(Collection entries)
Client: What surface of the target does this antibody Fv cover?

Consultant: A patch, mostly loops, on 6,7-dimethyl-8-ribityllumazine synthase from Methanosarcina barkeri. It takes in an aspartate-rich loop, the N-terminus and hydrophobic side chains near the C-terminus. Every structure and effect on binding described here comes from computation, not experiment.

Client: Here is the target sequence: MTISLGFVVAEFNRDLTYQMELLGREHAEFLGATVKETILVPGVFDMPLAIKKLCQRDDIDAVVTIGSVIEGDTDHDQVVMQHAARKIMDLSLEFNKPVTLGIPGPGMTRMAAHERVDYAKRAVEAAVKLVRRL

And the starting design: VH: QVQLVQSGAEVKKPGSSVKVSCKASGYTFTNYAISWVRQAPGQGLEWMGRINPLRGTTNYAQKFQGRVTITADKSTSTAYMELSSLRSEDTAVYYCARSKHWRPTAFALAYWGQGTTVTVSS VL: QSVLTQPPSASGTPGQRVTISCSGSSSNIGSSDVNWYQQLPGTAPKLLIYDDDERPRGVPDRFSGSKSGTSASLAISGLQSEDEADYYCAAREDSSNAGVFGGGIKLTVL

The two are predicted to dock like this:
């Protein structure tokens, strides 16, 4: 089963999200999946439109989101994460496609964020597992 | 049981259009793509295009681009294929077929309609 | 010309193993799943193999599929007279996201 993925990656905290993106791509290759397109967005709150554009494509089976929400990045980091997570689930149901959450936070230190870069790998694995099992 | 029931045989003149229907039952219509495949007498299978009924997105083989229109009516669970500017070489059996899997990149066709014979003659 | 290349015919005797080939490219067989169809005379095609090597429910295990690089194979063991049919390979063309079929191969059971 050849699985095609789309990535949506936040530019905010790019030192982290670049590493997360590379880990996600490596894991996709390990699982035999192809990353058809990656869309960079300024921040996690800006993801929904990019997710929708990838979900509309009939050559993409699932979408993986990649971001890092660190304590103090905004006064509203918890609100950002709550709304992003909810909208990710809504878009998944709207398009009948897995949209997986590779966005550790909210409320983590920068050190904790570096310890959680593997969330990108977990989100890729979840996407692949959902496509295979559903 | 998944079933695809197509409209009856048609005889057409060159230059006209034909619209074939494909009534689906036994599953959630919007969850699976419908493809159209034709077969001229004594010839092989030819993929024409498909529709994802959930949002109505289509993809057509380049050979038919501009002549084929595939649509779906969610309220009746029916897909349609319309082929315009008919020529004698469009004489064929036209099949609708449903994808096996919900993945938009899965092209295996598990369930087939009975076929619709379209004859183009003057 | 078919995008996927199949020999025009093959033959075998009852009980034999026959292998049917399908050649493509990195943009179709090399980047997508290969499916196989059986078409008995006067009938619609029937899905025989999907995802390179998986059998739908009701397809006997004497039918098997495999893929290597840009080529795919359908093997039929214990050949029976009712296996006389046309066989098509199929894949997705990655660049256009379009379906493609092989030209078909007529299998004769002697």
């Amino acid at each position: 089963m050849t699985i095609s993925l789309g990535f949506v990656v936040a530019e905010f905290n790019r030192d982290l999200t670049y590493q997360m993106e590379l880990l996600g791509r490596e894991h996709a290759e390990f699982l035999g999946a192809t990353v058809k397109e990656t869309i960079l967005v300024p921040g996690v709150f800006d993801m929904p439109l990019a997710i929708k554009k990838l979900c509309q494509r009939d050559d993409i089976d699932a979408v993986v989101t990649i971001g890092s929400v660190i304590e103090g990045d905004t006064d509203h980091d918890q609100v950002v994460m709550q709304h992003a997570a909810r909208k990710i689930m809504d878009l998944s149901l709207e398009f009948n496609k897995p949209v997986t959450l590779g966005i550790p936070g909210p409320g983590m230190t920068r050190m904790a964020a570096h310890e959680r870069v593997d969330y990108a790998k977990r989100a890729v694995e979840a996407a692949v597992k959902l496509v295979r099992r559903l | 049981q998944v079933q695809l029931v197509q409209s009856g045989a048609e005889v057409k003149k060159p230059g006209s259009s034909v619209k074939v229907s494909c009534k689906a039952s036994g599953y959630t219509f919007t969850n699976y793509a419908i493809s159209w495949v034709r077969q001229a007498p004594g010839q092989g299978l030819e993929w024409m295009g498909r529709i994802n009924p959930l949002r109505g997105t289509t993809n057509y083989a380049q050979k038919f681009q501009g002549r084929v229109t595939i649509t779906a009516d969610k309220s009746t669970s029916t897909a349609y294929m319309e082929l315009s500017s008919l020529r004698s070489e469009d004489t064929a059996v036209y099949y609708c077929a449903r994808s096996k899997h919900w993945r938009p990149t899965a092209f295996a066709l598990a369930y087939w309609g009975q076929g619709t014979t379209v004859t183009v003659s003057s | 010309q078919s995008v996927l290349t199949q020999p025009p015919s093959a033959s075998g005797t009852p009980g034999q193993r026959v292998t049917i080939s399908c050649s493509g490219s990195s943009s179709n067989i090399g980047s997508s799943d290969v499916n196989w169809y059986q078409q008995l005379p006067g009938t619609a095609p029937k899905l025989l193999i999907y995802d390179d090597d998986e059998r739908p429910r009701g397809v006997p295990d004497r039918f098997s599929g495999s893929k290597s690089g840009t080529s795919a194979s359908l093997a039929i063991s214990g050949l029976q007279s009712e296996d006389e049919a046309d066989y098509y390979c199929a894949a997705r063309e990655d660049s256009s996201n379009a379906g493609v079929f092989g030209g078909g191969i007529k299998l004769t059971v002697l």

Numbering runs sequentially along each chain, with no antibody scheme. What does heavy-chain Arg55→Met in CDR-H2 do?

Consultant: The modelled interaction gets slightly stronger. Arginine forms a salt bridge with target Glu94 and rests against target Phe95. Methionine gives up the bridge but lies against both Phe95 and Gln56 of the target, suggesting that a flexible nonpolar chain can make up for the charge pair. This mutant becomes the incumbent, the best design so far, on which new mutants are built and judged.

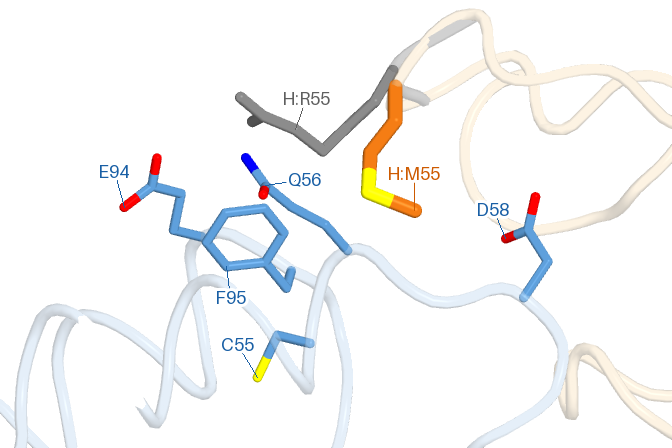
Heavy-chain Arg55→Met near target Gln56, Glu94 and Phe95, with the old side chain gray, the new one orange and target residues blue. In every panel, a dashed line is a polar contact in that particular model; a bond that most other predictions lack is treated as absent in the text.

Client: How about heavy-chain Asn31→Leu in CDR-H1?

* **Exercise details**
Gather all lines from the records above in which "Consultant" appears.

* **Answer box**
Consultant: A patch, mostly loops, on 6,7-dimethyl-8-ribityllumazine synthase from Methanosarcina barkeri. It takes in an aspartate-rich loop, the N-terminus and hydrophobic side chains near the C-terminus. Every structure and effect on binding described here comes from computation, not experiment.
Consultant: The modelled interaction gets slightly stronger. Arginine forms a salt bridge with target Glu94 and rests against target Phe95. Methionine gives up the bridge but lies against both Phe95 and Gln56 of the target, suggesting that a flexible nonpolar chain can make up for the charge pair. This mutant becomes the incumbent, the best design so far, on which new mutants are built and judged.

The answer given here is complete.